Kampala doesn’t have a grid. It has seven hills with roads laid along their curves and contours, so navigation operates on landmarks and orientation rather than numbered streets. Ask a boda-boda driver for an address and he’ll pause, think about which hill you mean, and then name a nearby mosque or supermarket as a cross-reference. This is not a flaw. It is the city’s spatial grammar, and once you’ve absorbed it the place becomes navigable in a way that doesn’t feel like a puzzle but like a conversation.
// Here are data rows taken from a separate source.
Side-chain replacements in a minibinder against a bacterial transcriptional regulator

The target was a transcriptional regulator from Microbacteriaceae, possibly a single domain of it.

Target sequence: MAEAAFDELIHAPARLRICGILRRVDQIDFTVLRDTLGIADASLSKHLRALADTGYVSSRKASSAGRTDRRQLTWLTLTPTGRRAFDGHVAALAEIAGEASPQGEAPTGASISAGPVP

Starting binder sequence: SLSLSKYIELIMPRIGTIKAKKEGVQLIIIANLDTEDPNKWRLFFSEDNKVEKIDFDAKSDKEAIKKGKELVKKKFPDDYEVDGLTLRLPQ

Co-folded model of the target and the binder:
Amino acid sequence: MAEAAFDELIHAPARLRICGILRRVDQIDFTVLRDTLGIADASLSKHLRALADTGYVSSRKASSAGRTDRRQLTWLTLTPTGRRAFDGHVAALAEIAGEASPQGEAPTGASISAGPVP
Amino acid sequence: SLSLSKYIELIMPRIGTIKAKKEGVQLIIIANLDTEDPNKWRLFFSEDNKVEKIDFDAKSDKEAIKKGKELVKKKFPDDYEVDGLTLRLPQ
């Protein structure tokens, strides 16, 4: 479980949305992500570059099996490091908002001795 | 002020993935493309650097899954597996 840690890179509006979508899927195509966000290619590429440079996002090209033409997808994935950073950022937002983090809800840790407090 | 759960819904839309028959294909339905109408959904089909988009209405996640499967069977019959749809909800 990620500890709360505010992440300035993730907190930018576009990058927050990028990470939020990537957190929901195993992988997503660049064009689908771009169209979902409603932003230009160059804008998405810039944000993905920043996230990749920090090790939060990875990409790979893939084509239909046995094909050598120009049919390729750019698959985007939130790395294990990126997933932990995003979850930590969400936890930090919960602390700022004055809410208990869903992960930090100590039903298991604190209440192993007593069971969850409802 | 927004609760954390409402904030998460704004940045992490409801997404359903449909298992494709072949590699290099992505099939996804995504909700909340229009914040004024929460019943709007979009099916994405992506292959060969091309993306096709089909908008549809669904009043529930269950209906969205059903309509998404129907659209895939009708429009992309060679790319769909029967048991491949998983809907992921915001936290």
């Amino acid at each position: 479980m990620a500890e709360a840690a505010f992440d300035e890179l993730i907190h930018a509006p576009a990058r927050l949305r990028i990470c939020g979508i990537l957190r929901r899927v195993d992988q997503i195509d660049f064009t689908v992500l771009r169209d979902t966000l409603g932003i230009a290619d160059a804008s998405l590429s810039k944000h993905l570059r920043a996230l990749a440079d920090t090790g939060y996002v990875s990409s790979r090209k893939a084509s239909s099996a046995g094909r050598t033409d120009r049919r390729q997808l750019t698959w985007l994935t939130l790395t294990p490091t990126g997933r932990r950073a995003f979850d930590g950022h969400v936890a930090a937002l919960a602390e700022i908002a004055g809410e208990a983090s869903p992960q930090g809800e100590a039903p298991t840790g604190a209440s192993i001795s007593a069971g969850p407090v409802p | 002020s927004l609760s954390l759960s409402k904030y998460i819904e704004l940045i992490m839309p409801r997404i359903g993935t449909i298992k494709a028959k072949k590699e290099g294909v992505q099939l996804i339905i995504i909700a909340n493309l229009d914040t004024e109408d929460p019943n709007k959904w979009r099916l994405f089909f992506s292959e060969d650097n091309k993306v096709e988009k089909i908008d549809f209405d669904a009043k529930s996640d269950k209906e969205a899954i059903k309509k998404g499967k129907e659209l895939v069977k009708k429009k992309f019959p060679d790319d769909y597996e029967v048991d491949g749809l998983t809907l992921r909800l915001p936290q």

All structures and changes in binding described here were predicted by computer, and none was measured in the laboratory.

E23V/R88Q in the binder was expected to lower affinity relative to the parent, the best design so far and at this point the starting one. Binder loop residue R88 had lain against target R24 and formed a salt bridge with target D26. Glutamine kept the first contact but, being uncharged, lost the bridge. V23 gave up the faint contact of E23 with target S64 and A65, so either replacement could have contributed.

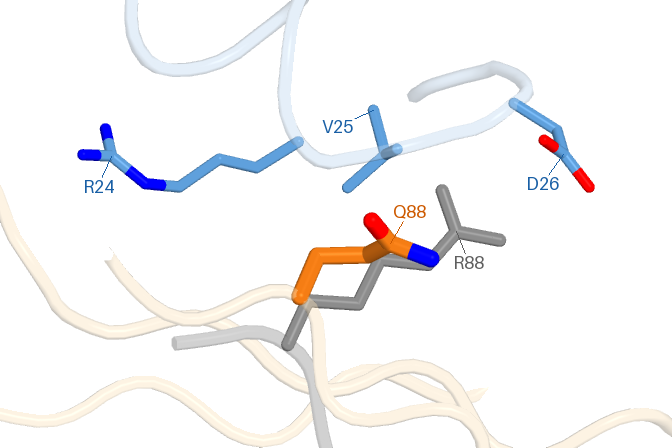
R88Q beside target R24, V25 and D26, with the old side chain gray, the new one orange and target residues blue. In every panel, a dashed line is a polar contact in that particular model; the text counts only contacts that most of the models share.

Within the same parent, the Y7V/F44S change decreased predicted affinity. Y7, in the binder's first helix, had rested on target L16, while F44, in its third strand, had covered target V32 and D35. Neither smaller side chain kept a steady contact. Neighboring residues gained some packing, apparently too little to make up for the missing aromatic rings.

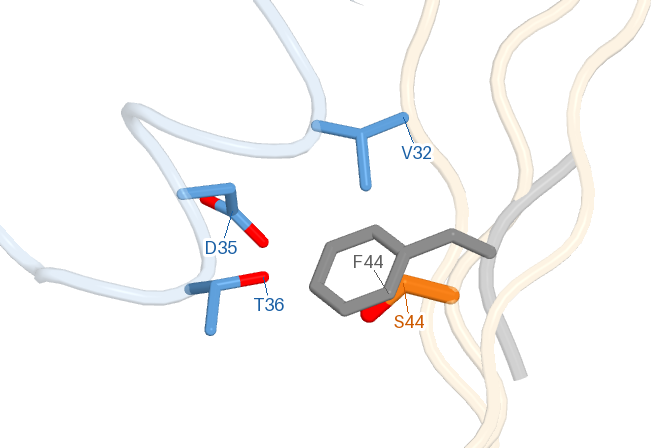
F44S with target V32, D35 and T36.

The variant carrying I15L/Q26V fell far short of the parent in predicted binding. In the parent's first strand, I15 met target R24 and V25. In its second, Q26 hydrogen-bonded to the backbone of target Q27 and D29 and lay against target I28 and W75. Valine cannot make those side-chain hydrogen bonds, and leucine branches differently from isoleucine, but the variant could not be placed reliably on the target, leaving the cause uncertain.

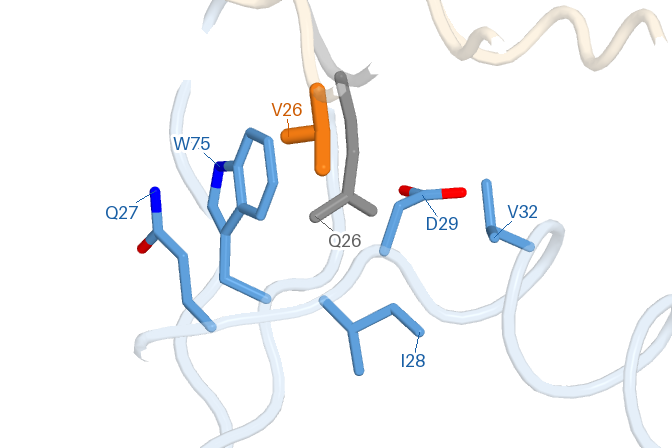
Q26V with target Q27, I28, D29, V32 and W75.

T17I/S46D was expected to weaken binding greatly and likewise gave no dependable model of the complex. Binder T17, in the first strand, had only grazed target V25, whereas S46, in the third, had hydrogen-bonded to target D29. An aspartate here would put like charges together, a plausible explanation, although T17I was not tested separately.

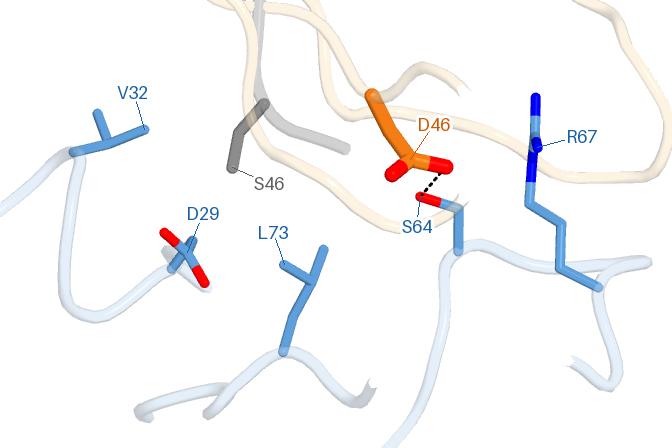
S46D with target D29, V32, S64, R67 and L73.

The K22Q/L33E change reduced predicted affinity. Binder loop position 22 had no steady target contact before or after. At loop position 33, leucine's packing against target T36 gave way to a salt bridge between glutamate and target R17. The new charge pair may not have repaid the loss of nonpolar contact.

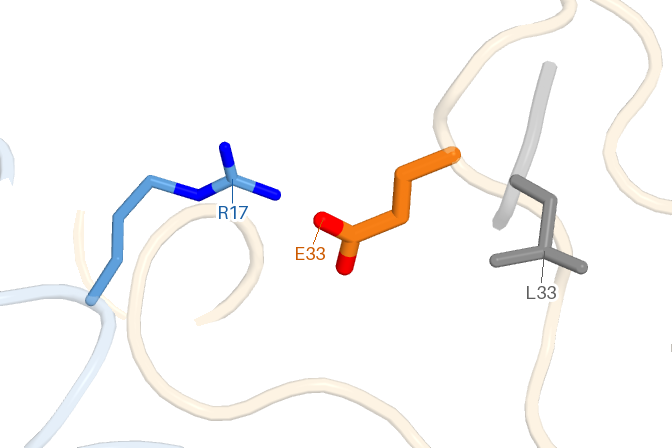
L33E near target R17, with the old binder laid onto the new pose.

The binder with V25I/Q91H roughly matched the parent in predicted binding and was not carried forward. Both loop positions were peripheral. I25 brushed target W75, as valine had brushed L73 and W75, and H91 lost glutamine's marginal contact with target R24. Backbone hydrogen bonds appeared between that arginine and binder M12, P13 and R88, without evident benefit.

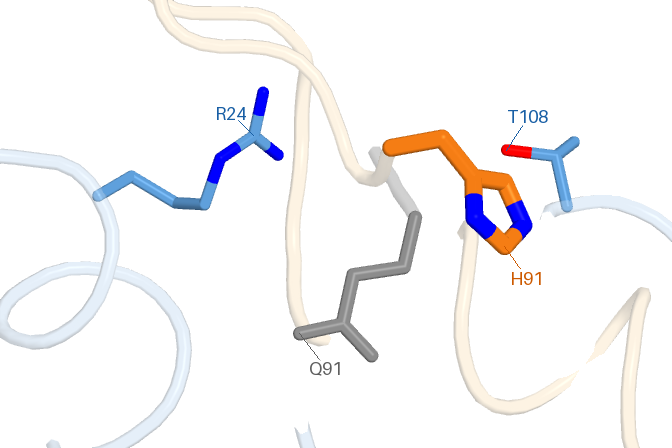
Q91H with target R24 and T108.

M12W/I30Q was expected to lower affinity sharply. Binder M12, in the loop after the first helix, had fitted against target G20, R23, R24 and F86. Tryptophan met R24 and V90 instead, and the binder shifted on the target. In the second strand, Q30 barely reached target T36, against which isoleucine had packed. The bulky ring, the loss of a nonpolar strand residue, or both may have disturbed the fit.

Eating Your Way Through the City
The rolex — egg and vegetables fried together and rolled in a chapati — is the city’s essential street food, available from vendors at almost every taxi park and major intersection for less than a dollar. The word is a corruption of “rolled eggs” said fast, and Ugandans are justifiably proud of it. Owino Market, the vast secondhand clothing market near the old taxi park, has food stalls along its edges where women sell groundnut stew over rice from enormous communal pots and the steam smells of palm oil and dried fish.
The restaurant scene in the Kamwokya and Kabalagala neighborhoods has expanded considerably and now includes credible Indian, Lebanese, and Ethiopian food alongside excellent Ugandan cuisine. Steakhouses serving locally raised beef compete for the same clientele as rooftop bars with wifi and strong coffee. The city has money and people who know what to do with it.
The Kasubi Tombs
The Kasubi Tombs are the burial place of the Baganda kingdom’s kabakas (kings) and are a UNESCO World Heritage Site that was partially destroyed by fire in 2010. The reconstruction is ongoing and the site remains active — the tombs are not a museum but a functioning royal shrine. Clan elders maintain it; traditional rituals still happen there. The main structure, a massive thatched building, represents the most architecturally significant example of Ganda architecture remaining.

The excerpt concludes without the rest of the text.